Chen Ren-Wu, Qin Zheng-Hong, Ren Ming, Kanai Hirohiko, Chalecka-Franaszek Elzbieta, Leeds Peter, Chuang De-Maw
Molecular Neurobiology Section, Mood and Anxiety Disorders Program, National Institute of Mental Health, National Institutes of Health, Bethesda, Maryland, USA.
J Neurochem. 2003 Feb;84(3):566-75. doi: 10.1046/j.1471-4159.2003.01548.x.
In rat cerebellar granule cells, glutamate induced rapid activation of c-Jun N-terminal kinase (JNK) and p38 kinase to phosphorylate c-Jun (at Ser63) and p53 (at Ser15), respectively, and a subsequent marked increase in activator protein-1 (AP-1) binding that preceded apoptotic death. These glutamate-induced effects and apoptosis could largely be prevented by long-term (7 days) pretreatment with 0.5-2 mm lithium, an antibipolar drug. Glutamate's actions could also be prevented by known blockers of this pathway, MK-801 (an NMDA receptor blocker), SB 203580 (a p38 kinase inhibitor) and curcumin (an AP-1 binding inhibitor). The concentration- and time-dependent suppression of glutamate's effects by lithium and curcumin correlated well with their neuroprotective effects. These results suggest a prominent role of JNK and p38, as well as their downstream AP-1 binding activation and p53 phosphorylation in mediating glutamate excitotoxicity. Moreover, the neuroprotective effects of lithium are mediated, at least in part, by suppressing NMDA receptor-mediated activation of the mitogen-activated protein kinase pathway.

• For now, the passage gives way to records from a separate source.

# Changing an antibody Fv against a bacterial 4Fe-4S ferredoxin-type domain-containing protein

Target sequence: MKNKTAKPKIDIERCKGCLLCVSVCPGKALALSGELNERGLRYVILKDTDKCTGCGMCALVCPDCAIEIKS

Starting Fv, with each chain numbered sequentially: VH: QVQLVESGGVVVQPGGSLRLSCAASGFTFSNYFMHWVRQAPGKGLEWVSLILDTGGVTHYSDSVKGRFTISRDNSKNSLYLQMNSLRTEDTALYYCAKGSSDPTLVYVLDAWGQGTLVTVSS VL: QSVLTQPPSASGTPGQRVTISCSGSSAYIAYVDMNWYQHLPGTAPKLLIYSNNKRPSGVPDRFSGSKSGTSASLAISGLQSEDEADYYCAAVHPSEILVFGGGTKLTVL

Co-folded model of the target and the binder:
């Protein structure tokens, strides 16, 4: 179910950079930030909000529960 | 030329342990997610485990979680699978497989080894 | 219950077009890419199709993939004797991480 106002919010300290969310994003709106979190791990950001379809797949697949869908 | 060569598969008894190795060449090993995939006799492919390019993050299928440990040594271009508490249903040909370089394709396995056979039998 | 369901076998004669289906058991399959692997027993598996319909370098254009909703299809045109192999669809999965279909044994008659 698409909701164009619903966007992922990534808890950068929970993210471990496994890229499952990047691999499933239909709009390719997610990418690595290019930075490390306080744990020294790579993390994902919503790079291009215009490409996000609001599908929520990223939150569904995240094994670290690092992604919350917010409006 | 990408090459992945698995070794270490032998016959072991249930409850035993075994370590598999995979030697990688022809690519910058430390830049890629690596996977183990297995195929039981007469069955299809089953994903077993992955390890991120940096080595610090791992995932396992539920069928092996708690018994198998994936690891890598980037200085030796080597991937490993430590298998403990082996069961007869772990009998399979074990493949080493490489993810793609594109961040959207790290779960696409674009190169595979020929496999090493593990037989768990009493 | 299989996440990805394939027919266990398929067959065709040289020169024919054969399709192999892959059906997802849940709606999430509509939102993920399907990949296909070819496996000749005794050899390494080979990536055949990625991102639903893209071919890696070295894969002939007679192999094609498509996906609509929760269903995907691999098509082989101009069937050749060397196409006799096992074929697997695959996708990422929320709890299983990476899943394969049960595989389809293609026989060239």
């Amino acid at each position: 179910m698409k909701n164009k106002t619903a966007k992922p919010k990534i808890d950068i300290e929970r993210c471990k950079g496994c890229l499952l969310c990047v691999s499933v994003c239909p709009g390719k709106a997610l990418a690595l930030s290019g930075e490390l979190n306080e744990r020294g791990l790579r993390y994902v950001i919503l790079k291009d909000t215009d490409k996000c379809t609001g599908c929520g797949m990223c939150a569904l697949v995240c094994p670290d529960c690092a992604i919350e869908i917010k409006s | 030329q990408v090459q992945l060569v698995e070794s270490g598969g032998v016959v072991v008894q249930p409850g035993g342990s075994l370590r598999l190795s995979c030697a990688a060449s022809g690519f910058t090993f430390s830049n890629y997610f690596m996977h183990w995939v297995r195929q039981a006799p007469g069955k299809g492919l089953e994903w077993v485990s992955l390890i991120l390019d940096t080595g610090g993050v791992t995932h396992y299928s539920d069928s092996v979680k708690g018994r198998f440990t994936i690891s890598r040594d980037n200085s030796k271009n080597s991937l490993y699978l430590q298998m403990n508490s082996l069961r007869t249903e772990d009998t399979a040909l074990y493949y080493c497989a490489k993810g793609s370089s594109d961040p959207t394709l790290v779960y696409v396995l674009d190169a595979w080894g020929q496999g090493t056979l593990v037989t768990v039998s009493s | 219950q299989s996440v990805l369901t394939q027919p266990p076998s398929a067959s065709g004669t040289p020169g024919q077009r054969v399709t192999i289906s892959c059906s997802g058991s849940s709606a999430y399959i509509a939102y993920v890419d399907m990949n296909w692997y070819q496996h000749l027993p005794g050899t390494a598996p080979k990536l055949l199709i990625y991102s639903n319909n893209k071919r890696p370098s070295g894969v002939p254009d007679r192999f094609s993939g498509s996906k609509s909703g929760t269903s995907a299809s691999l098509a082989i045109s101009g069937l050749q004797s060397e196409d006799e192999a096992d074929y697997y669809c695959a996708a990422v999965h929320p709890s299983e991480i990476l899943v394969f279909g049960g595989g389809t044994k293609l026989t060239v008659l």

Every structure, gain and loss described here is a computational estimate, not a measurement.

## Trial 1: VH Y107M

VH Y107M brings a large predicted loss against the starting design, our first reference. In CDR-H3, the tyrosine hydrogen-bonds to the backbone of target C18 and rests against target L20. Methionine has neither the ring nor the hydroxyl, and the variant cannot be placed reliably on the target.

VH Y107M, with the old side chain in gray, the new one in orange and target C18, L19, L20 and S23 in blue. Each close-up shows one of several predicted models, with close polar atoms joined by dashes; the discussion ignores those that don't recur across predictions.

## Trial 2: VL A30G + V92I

在大鼠小脑颗粒细胞中,谷氨酸可迅速激活c-Jun氨基末端激酶(JNK)和p38激酶,分别使c-Jun(在Ser63位点)和p53(在Ser15位点)磷酸化,随后凋亡死亡之前激活蛋白-1(AP-1)结合显著增加。这些谷氨酸诱导的效应和凋亡在很大程度上可通过用0.5-2 mM锂(一种抗双相情感障碍药物)进行长期(7天)预处理来预防。谷氨酸的作用也可被该途径的已知阻滞剂MK-801(一种NMDA受体阻滞剂)、SB 203580(一种p38激酶抑制剂)和姜黄素(一种AP-1结合抑制剂)所阻断。锂和姜黄素对谷氨酸效应的浓度和时间依赖性抑制与它们的神经保护作用密切相关。这些结果表明JNK和p38以及它们下游的AP-1结合激活和p53磷酸化在介导谷氨酸兴奋性毒性中起重要作用。此外,锂的神经保护作用至少部分是通过抑制NMDA受体介导的丝裂原活化蛋白激酶途径的激活来介导的。